Available data
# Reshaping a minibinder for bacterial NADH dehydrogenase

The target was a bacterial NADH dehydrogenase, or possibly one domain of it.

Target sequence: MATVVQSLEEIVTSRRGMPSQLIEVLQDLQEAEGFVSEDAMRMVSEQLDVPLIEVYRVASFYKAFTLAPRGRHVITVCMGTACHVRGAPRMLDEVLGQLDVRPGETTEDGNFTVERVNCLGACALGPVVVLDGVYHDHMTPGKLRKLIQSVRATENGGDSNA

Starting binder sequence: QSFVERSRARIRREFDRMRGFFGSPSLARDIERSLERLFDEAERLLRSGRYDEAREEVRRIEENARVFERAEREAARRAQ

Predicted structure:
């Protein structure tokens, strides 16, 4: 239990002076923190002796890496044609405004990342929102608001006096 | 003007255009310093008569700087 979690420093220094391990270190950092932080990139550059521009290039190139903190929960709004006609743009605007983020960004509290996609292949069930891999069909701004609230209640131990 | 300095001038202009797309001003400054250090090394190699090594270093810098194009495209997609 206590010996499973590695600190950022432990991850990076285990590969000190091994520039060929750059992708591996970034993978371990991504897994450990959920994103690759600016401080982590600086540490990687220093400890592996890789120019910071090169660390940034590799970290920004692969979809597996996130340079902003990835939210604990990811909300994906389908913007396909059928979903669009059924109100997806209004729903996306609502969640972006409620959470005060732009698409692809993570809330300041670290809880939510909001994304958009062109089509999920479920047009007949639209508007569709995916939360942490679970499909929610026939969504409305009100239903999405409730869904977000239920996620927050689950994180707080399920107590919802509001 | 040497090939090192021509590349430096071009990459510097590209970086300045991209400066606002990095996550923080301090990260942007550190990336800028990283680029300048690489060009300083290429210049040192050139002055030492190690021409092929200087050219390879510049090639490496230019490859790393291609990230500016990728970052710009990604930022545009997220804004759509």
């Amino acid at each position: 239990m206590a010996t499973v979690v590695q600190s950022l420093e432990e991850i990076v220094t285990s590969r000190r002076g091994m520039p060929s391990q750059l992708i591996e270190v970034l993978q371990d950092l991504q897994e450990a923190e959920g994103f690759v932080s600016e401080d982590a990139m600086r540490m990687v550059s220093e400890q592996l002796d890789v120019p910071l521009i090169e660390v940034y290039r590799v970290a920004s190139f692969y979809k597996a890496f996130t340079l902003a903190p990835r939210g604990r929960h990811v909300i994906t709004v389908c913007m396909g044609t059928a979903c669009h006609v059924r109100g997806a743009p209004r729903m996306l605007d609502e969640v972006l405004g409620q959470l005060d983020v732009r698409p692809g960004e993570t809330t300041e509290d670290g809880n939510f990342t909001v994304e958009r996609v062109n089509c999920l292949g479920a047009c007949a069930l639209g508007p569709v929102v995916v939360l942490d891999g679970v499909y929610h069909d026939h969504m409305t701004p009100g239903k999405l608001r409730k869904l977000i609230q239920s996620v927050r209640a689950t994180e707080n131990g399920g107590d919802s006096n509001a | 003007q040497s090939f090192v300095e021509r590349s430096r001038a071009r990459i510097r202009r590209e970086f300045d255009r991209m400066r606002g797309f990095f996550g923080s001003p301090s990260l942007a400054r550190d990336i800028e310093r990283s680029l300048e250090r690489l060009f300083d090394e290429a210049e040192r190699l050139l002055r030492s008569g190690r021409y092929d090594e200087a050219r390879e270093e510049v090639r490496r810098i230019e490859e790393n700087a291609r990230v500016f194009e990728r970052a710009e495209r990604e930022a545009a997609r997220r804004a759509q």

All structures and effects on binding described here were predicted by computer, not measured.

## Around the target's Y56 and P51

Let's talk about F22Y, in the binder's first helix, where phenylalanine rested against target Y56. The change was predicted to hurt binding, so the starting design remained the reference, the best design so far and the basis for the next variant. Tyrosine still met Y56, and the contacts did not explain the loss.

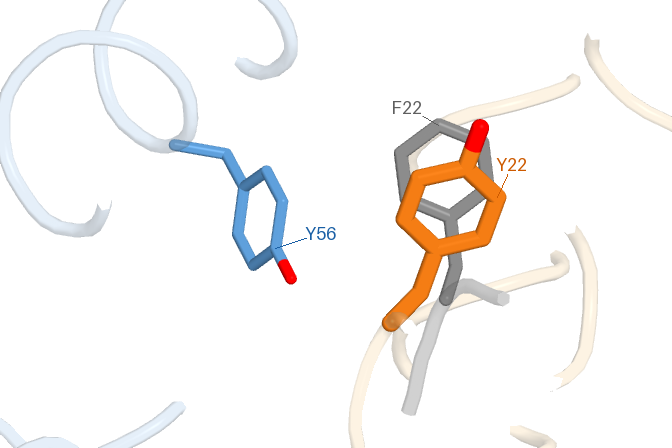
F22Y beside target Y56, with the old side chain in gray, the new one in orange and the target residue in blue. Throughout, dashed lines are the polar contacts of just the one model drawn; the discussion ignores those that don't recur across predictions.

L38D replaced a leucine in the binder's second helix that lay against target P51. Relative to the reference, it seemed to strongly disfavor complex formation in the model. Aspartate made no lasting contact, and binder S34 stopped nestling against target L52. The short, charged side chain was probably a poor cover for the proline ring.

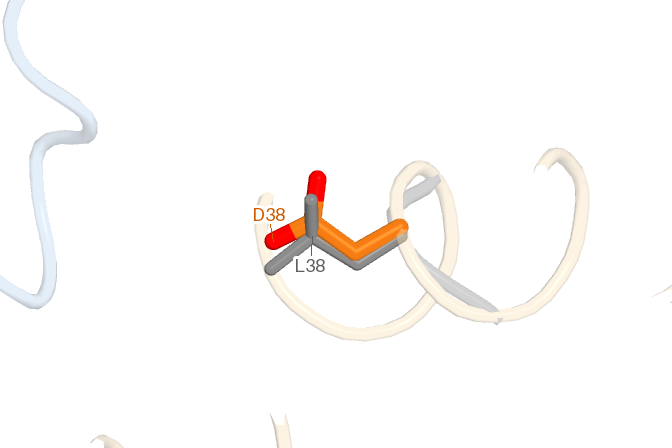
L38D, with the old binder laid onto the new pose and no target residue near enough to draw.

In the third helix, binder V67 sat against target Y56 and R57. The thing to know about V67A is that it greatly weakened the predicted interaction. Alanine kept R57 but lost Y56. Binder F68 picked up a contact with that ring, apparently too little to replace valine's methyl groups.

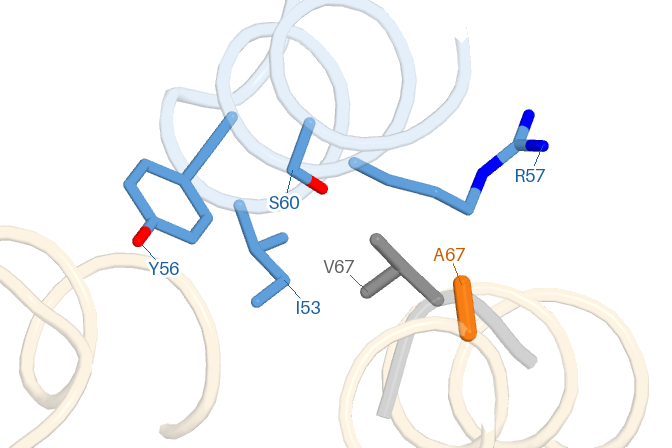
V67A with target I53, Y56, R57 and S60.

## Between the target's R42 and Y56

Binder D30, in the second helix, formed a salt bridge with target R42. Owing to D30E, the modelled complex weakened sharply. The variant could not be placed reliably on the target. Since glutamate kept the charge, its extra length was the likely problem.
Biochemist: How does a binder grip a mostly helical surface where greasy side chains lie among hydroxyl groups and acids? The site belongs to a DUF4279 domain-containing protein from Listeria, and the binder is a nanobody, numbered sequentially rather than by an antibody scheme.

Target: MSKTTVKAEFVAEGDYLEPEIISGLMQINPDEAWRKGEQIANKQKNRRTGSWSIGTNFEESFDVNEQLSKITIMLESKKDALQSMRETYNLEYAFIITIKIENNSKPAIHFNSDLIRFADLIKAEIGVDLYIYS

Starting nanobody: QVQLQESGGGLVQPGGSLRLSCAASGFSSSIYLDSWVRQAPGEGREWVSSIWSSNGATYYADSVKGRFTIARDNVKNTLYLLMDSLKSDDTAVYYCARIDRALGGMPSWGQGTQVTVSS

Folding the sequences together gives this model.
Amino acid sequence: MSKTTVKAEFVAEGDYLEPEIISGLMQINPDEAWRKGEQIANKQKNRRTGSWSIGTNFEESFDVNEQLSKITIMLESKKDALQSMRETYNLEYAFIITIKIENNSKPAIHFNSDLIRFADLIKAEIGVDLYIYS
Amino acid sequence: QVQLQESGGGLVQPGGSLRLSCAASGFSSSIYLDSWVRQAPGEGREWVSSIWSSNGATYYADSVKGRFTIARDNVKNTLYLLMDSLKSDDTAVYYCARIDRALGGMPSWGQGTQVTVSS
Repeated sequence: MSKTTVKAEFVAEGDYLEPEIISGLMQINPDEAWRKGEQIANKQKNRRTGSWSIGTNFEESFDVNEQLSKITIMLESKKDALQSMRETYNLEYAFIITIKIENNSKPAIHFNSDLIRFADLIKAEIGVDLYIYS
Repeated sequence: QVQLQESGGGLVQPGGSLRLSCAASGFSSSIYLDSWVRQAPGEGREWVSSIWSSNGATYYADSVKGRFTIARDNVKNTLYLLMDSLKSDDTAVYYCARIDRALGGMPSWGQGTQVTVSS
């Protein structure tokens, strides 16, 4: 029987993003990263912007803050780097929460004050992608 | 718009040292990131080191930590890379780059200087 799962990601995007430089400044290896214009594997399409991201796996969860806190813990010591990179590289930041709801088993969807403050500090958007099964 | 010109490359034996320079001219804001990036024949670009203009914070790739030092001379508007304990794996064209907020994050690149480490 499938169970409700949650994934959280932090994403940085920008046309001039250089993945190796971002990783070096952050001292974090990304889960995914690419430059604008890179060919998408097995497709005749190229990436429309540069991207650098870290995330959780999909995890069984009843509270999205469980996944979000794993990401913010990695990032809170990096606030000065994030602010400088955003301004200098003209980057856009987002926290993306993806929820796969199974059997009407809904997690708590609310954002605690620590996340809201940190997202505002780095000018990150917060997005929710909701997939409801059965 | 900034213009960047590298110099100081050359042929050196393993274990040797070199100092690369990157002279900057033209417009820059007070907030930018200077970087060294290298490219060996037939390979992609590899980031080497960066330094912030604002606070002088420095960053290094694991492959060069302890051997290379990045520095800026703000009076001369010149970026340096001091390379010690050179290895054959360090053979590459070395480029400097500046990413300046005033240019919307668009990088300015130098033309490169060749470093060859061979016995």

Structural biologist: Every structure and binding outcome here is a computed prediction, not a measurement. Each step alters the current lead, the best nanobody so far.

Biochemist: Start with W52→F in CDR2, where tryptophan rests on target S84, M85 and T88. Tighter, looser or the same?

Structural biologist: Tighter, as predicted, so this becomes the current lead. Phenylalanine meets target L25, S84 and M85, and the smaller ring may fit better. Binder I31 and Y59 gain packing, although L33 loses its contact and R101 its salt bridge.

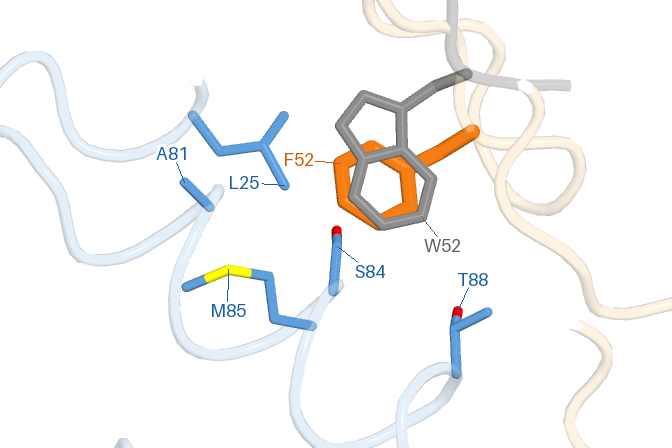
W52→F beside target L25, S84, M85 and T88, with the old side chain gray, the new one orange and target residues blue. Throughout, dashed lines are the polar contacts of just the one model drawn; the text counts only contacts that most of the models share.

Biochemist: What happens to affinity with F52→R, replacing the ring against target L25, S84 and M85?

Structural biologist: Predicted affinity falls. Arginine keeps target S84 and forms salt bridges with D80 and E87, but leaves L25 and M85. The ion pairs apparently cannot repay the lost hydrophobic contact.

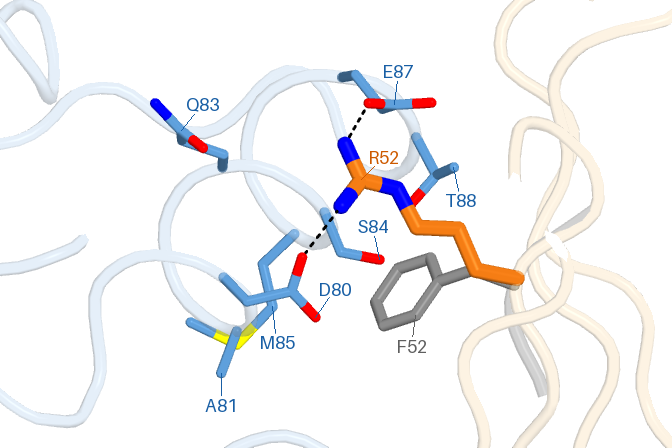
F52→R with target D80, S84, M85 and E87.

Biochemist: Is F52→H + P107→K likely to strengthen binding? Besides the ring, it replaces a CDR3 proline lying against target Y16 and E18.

Work request
In the records above, find the line containing "Biochemist: What happens" and restate it and every line after it word for word, all pictures excluded.

Answer area
Biochemist: What happens to affinity with F52→R, replacing the ring against target L25, S84 and M85?

Structural biologist: Predicted affinity falls. Arginine keeps target S84 and forms salt bridges with D80 and E87, but leaves L25 and M85. The ion pairs apparently cannot repay the lost hydrophobic contact.

F52→R with target D80, S84, M85 and E87.

Biochemist: Is F52→H + P107→K likely to strengthen binding? Besides the ring, it replaces a CDR3 proline lying against target Y16 and E18.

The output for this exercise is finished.